Provided records Block Start
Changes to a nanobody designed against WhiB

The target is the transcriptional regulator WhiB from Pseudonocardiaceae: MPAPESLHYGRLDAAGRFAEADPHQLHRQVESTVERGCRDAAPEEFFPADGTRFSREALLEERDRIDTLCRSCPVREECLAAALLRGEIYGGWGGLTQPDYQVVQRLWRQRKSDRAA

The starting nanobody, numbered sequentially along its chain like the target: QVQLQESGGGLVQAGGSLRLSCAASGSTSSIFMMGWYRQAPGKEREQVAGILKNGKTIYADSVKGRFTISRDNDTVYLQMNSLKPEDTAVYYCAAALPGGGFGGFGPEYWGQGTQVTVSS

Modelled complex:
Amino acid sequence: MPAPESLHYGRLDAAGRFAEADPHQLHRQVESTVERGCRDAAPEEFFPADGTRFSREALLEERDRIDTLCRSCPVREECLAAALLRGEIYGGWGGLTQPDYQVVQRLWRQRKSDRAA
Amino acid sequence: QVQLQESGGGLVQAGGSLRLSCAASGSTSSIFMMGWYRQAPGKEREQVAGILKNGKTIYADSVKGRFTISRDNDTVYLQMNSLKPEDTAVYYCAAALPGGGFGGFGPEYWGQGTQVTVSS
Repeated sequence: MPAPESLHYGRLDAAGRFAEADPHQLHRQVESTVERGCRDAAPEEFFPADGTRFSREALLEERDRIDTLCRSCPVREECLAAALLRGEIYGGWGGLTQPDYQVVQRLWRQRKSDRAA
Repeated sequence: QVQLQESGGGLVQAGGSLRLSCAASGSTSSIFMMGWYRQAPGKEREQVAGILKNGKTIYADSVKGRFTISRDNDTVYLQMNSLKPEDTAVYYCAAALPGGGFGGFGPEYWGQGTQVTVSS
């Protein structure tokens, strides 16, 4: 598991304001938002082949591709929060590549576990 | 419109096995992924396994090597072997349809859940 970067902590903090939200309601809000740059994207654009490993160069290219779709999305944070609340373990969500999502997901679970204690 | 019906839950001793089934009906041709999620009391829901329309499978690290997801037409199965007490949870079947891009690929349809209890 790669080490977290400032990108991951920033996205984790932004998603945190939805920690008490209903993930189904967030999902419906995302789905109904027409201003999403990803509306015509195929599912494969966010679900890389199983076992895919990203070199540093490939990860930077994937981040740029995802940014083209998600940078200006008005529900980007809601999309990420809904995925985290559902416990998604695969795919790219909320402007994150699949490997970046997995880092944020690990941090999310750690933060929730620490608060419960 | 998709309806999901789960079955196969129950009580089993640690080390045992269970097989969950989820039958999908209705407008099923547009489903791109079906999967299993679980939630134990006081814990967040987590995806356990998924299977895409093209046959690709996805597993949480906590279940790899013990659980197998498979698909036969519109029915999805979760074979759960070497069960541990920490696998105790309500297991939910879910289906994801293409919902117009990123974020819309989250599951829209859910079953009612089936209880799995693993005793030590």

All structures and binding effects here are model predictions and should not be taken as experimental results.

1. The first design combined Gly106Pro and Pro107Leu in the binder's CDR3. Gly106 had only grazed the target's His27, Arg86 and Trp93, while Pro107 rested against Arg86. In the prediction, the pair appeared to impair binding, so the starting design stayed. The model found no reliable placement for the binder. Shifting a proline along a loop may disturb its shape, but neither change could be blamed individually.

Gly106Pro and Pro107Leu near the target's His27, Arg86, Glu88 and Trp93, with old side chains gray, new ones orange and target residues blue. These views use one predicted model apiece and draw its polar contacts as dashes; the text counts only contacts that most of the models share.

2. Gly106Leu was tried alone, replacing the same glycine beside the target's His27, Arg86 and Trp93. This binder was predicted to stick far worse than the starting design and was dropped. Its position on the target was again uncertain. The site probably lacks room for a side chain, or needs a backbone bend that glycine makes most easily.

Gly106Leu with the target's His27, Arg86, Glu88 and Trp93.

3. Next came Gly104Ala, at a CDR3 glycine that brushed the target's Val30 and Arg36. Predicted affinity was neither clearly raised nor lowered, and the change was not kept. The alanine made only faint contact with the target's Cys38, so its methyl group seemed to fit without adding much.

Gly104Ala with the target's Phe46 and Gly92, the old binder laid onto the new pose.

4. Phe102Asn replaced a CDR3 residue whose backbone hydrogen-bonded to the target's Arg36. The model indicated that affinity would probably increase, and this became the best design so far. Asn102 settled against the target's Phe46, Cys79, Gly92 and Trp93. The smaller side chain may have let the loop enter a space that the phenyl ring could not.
Provided records Block End
◆ Problem requirements: Print the line containing "All structures and", then every line after it through the last line of the records, each exactly as written; nothing else belongs in the answer.

◆ Response to this exercise:
All structures and binding effects here are model predictions and should not be taken as experimental results.

1. The first design combined Gly106Pro and Pro107Leu in the binder's CDR3. Gly106 had only grazed the target's His27, Arg86 and Trp93, while Pro107 rested against Arg86. In the prediction, the pair appeared to impair binding, so the starting design stayed. The model found no reliable placement for the binder. Shifting a proline along a loop may disturb its shape, but neither change could be blamed individually.

Gly106Pro and Pro107Leu near the target's His27, Arg86, Glu88 and Trp93, with old side chains gray, new ones orange and target residues blue. These views use one predicted model apiece and draw its polar contacts as dashes; the text counts only contacts that most of the models share.

2. Gly106Leu was tried alone, replacing the same glycine beside the target's His27, Arg86 and Trp93. This binder was predicted to stick far worse than the starting design and was dropped. Its position on the target was again uncertain. The site probably lacks room for a side chain, or needs a backbone bend that glycine makes most easily.

Gly106Leu with the target's His27, Arg86, Glu88 and Trp93.

3. Next came Gly104Ala, at a CDR3 glycine that brushed the target's Val30 and Arg36. Predicted affinity was neither clearly raised nor lowered, and the change was not kept. The alanine made only faint contact with the target's Cys38, so its methyl group seemed to fit without adding much.

Gly104Ala with the target's Phe46 and Gly92, the old binder laid onto the new pose.

4. Phe102Asn replaced a CDR3 residue whose backbone hydrogen-bonded to the target's Arg36. The model indicated that affinity would probably increase, and this became the best design so far. Asn102 settled against the target's Phe46, Cys79, Gly92 and Trp93. The smaller side chain may have let the loop enter a space that the phenyl ring could not.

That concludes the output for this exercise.